Your objective: Apart from the pictures, return every line of the listing exactly.
─── Dataset records
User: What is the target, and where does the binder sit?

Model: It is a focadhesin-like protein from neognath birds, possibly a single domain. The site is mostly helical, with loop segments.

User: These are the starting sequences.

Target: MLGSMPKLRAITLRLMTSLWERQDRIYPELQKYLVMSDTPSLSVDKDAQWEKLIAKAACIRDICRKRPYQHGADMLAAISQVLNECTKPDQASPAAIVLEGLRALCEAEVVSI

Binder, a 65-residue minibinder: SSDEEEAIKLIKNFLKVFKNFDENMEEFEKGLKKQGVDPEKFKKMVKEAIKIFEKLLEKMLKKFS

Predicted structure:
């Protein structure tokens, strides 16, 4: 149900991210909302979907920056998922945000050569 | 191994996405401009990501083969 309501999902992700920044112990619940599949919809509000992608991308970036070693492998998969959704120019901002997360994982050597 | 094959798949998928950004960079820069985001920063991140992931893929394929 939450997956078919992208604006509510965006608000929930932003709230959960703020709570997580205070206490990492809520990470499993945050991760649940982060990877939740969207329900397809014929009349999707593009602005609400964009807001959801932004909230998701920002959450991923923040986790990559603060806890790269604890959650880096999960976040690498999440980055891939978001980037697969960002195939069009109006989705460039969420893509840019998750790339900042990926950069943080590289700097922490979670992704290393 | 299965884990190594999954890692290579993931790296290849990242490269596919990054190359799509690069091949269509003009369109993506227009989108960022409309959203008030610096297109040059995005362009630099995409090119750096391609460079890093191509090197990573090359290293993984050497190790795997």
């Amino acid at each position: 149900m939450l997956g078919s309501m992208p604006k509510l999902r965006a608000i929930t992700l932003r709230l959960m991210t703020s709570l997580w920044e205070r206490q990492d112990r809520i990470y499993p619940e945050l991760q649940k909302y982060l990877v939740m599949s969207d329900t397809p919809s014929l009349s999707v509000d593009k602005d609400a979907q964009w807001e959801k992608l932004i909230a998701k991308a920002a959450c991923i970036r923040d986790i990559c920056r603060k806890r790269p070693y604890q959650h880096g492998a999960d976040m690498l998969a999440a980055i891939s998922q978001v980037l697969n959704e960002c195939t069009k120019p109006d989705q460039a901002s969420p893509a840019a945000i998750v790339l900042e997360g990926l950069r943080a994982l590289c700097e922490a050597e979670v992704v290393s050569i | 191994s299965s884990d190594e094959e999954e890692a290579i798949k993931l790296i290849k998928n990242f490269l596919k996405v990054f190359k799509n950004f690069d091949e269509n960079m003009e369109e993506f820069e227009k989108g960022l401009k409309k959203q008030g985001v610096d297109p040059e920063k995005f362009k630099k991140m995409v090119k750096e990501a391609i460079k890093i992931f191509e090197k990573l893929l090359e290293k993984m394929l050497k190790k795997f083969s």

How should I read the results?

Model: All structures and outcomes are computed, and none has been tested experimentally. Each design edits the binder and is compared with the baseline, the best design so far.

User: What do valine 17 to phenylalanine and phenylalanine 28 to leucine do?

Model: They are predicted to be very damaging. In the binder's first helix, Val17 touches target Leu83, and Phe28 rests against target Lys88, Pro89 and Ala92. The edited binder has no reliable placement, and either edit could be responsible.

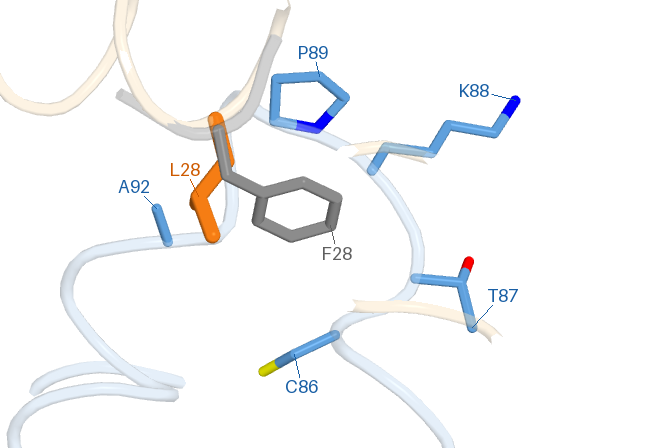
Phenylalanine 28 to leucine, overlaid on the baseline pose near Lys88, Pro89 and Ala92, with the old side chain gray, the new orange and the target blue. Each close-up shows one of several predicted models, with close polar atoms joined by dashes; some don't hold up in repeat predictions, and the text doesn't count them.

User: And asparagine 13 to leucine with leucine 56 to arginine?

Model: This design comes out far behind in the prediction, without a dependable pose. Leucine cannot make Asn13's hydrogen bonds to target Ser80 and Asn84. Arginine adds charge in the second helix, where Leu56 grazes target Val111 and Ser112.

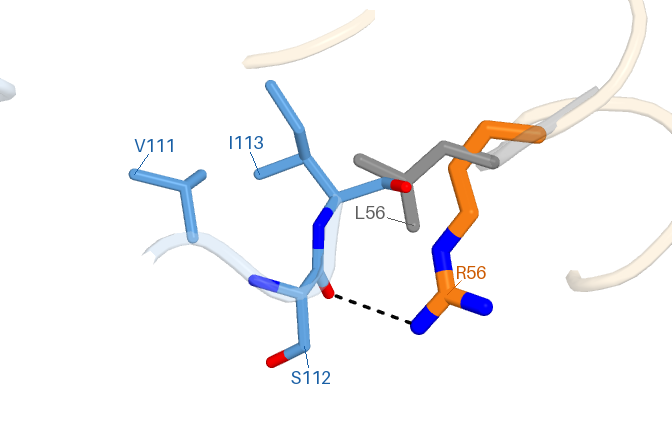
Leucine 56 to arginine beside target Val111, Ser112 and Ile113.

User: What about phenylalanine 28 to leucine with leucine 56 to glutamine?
──────
Task output:
User: What is the target, and where does the binder sit?

Model: It is a focadhesin-like protein from neognath birds, possibly a single domain. The site is mostly helical, with loop segments.

User: These are the starting sequences.

Target: MLGSMPKLRAITLRLMTSLWERQDRIYPELQKYLVMSDTPSLSVDKDAQWEKLIAKAACIRDICRKRPYQHGADMLAAISQVLNECTKPDQASPAAIVLEGLRALCEAEVVSI

Binder, a 65-residue minibinder: SSDEEEAIKLIKNFLKVFKNFDENMEEFEKGLKKQGVDPEKFKKMVKEAIKIFEKLLEKMLKKFS

Predicted structure:
């Protein structure tokens, strides 16, 4: 149900991210909302979907920056998922945000050569 | 191994996405401009990501083969 309501999902992700920044112990619940599949919809509000992608991308970036070693492998998969959704120019901002997360994982050597 | 094959798949998928950004960079820069985001920063991140992931893929394929 939450997956078919992208604006509510965006608000929930932003709230959960703020709570997580205070206490990492809520990470499993945050991760649940982060990877939740969207329900397809014929009349999707593009602005609400964009807001959801932004909230998701920002959450991923923040986790990559603060806890790269604890959650880096999960976040690498999440980055891939978001980037697969960002195939069009109006989705460039969420893509840019998750790339900042990926950069943080590289700097922490979670992704290393 | 299965884990190594999954890692290579993931790296290849990242490269596919990054190359799509690069091949269509003009369109993506227009989108960022409309959203008030610096297109040059995005362009630099995409090119750096391609460079890093191509090197990573090359290293993984050497190790795997």
């Amino acid at each position: 149900m939450l997956g078919s309501m992208p604006k509510l999902r965006a608000i929930t992700l932003r709230l959960m991210t703020s709570l997580w920044e205070r206490q990492d112990r809520i990470y499993p619940e945050l991760q649940k909302y982060l990877v939740m599949s969207d329900t397809p919809s014929l009349s999707v509000d593009k602005d609400a979907q964009w807001e959801k992608l932004i909230a998701k991308a920002a959450c991923i970036r923040d986790i990559c920056r603060k806890r790269p070693y604890q959650h880096g492998a999960d976040m690498l998969a999440a980055i891939s998922q978001v980037l697969n959704e960002c195939t069009k120019p109006d989705q460039a901002s969420p893509a840019a945000i998750v790339l900042e997360g990926l950069r943080a994982l590289c700097e922490a050597e979670v992704v290393s050569i | 191994s299965s884990d190594e094959e999954e890692a290579i798949k993931l790296i290849k998928n990242f490269l596919k996405v990054f190359k799509n950004f690069d091949e269509n960079m003009e369109e993506f820069e227009k989108g960022l401009k409309k959203q008030g985001v610096d297109p040059e920063k995005f362009k630099k991140m995409v090119k750096e990501a391609i460079k890093i992931f191509e090197k990573l893929l090359e290293k993984m394929l050497k190790k795997f083969s």

How should I read the results?

Model: All structures and outcomes are computed, and none has been tested experimentally. Each design edits the binder and is compared with the baseline, the best design so far.

User: What do valine 17 to phenylalanine and phenylalanine 28 to leucine do?

Model: They are predicted to be very damaging. In the binder's first helix, Val17 touches target Leu83, and Phe28 rests against target Lys88, Pro89 and Ala92. The edited binder has no reliable placement, and either edit could be responsible.

Phenylalanine 28 to leucine, overlaid on the baseline pose near Lys88, Pro89 and Ala92, with the old side chain gray, the new orange and the target blue. Each close-up shows one of several predicted models, with close polar atoms joined by dashes; some don't hold up in repeat predictions, and the text doesn't count them.

User: And asparagine 13 to leucine with leucine 56 to arginine?

Model: This design comes out far behind in the prediction, without a dependable pose. Leucine cannot make Asn13's hydrogen bonds to target Ser80 and Asn84. Arginine adds charge in the second helix, where Leu56 grazes target Val111 and Ser112.

Leucine 56 to arginine beside target Val111, Ser112 and Ile113.

User: What about phenylalanine 28 to leucine with leucine 56 to glutamine?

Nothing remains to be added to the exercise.